Ruíz-Mora Gustavo Armando, Arriola-Guillén Luis Ernesto, Aliaga-Del Castillo Aron, Rodríguez-Cárdenas Yalil Augusto, Dutra Vinicius, Mejía-Milian Mabel
Division of Orthodontics, Faculty of Dentistry, Universidad Nacional de Colombia, Bogota, Colombia.
Division of Oral and Maxillofacial Radiology, School of Dentistry, Universidad Científica del Sur, Lima, Peru.
Case Rep Dent. 2023 Aug 1;2023:6943221. doi: 10.1155/2023/6943221. eCollection 2023.

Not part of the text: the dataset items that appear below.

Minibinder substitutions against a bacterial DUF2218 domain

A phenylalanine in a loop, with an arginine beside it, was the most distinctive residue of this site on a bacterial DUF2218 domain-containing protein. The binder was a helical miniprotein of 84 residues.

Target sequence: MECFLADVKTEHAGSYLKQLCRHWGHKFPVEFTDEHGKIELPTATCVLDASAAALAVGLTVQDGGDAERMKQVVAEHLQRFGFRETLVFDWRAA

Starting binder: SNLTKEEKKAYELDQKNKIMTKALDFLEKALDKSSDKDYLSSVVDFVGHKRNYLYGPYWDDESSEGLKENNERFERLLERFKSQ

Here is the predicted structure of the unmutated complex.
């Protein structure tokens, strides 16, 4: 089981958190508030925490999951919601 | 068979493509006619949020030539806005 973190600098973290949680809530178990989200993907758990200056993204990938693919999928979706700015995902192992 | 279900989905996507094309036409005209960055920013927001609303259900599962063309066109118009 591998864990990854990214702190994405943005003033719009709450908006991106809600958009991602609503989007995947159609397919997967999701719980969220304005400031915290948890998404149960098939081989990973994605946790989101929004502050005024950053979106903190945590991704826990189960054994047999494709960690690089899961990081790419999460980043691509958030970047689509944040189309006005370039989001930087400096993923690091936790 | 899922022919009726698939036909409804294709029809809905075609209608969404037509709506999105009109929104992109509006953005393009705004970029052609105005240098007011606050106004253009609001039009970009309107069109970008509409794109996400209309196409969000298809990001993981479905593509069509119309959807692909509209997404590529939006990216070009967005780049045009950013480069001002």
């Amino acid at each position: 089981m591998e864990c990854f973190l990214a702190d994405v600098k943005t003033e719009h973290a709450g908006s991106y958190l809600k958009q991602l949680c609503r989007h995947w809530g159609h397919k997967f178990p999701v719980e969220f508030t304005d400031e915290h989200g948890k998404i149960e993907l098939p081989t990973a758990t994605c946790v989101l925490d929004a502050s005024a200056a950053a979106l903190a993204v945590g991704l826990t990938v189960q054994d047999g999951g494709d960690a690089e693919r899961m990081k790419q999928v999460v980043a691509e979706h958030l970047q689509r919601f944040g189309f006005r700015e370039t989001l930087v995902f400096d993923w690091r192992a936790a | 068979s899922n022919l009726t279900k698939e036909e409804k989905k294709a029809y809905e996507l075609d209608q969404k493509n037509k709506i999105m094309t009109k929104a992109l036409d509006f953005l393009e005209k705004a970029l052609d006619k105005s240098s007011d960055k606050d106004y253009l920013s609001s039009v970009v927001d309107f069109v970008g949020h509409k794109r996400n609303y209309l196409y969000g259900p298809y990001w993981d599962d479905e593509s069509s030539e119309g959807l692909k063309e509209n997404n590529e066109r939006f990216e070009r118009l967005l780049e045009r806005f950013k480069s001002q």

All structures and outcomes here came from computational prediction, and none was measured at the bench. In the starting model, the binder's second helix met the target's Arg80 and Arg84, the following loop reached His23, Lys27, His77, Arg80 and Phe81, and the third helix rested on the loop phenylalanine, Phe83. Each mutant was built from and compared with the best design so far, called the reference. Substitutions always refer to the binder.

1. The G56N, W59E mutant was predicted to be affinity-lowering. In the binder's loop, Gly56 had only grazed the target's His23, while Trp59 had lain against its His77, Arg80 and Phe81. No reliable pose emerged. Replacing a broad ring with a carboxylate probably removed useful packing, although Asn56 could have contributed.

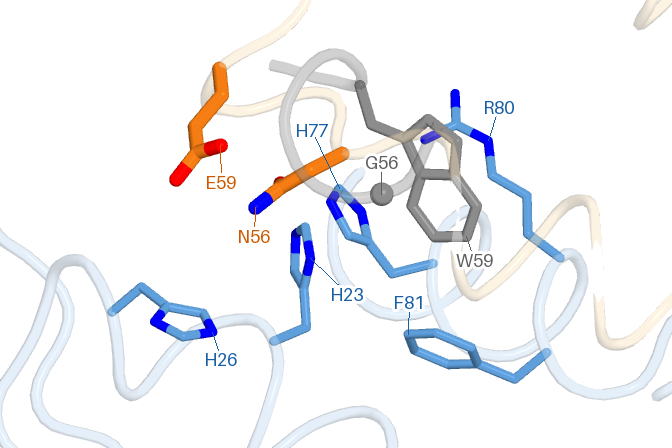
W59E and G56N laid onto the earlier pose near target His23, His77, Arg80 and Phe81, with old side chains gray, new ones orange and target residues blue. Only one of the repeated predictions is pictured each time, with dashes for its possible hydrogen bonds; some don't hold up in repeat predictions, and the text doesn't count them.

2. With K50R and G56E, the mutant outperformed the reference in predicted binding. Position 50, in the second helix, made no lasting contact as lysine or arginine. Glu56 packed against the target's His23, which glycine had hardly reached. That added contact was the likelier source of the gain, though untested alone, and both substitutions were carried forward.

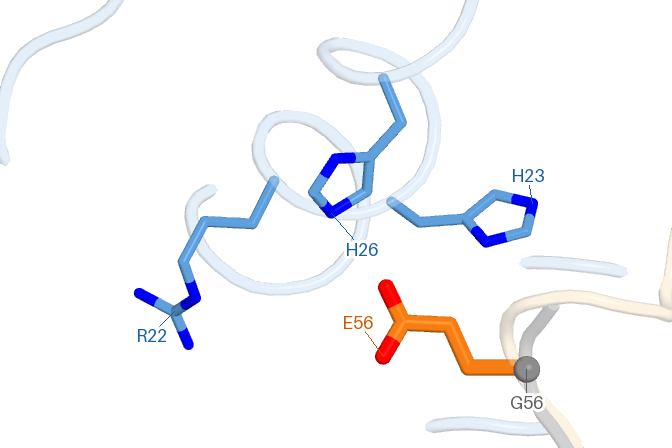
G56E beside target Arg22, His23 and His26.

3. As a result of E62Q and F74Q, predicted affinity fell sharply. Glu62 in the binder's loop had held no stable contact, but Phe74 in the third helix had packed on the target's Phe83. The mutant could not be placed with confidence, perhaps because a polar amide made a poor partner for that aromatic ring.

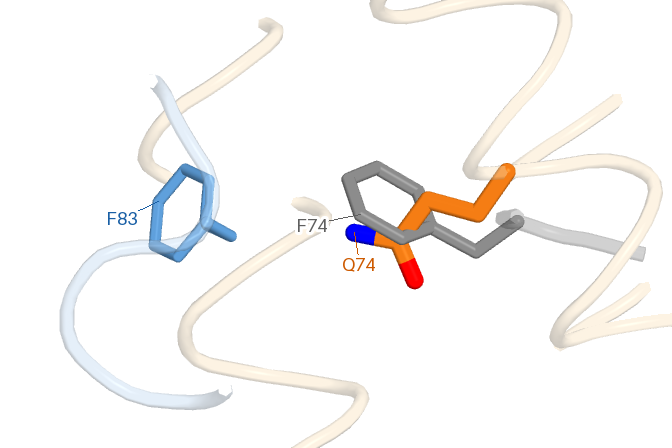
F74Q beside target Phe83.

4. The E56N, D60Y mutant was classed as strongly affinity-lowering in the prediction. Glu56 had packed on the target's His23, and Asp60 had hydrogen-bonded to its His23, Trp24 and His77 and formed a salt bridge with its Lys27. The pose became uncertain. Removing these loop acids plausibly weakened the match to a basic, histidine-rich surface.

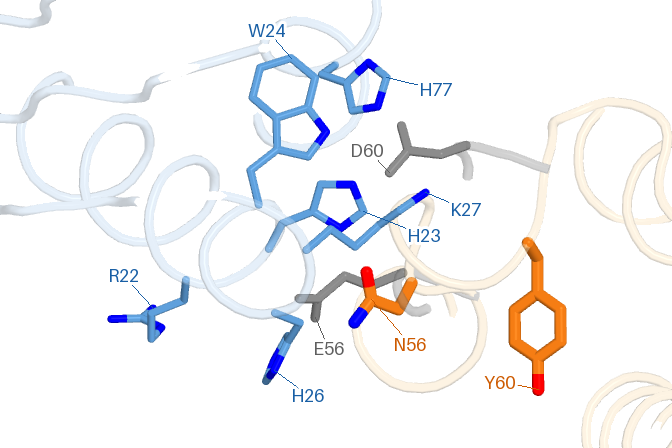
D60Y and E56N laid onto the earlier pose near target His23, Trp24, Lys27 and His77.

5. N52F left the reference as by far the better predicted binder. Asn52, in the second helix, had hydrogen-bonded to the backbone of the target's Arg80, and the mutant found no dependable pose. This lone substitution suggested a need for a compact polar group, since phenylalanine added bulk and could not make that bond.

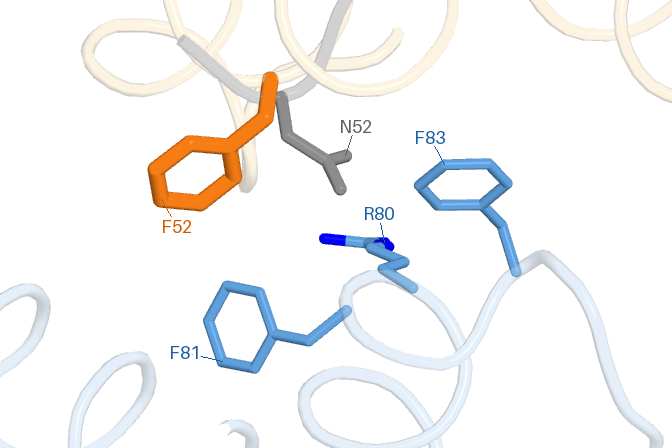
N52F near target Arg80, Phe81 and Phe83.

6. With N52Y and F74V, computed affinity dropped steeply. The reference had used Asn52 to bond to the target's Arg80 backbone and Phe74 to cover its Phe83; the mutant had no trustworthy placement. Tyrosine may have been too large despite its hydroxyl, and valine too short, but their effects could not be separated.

The objectives of the treatment of impacted canines differ according to the characteristics of dental malocclusion. Traction of the tooth is a conservative and viable alternative, which allows for maintaining stability and occlusal function. The following case report describes the treatment of an 11.6-year-old female patient, who presented bilateral impaction of mandibular canines in contact with the midline, mixed dentition in the inter-transitional period, class I angle malocclusion, with light crowding teeth. The treatment comprised three phases. The first phase, verticalization of the mandibular canines in mixed dentition, was performed to pull the impacted bilateral mandibular canines towards the dental arch to achieve their verticalization, maintaining the molar relationship, and the position of the upper and lower incisors. In the second phase, osteogenic rest was planned to relieve post-traction stress while awaiting the replacement of the mixed dentition. Finally, the third phase in permanent dentition was to align and level canines within the arch after extraction of the deciduous canines. For the viability of the permanent mandibular canines in the dental arch, orthosurgical traction was implemented, with a traction system with closed nickel-titanium coil springs with a transitory rigid dental-mucous-supported anchorage device, which allowed control and protection of the adjacent teeth and movements with helical forces of a controlled three-dimensional range. The results of the treatment were adequate, achieving consolidated molar and canine relationships, overjet, overbite, and optimal facial balance.
根据牙列错合的特征,阻生尖牙的治疗目标有所不同。牙齿牵引是一种保守且可行的替代方法,它能够维持稳定性和咬合功能。以下病例报告描述了一名11.6岁女性患者的治疗情况,该患者双侧下颌尖牙阻生且与中线接触,处于替牙过渡期的混合牙列,安氏I类错合,伴有轻度牙列拥挤。治疗包括三个阶段。第一阶段,在混合牙列期将下颌尖牙竖直,目的是将双侧阻生下颌尖牙拉向牙弓以实现其竖直,维持磨牙关系以及上下切牙的位置。第二阶段,计划进行成骨休息以缓解牵引后应力,同时等待混合牙列的替换。最后,在恒牙列期的第三阶段是在拔除乳尖牙后将尖牙在牙弓内排齐并整平。为了使恒牙列中的下颌尖牙在牙弓中保持活力,实施了正颌外科牵引,采用带有封闭镍钛螺旋弹簧的牵引系统以及临时的刚性牙-黏膜支持式锚固装置,这允许对相邻牙齿进行控制和保护,并通过可控的三维范围的螺旋力进行移动。治疗结果良好,实现了稳固的磨牙和尖牙关系、覆盖、覆合以及最佳的面部平衡。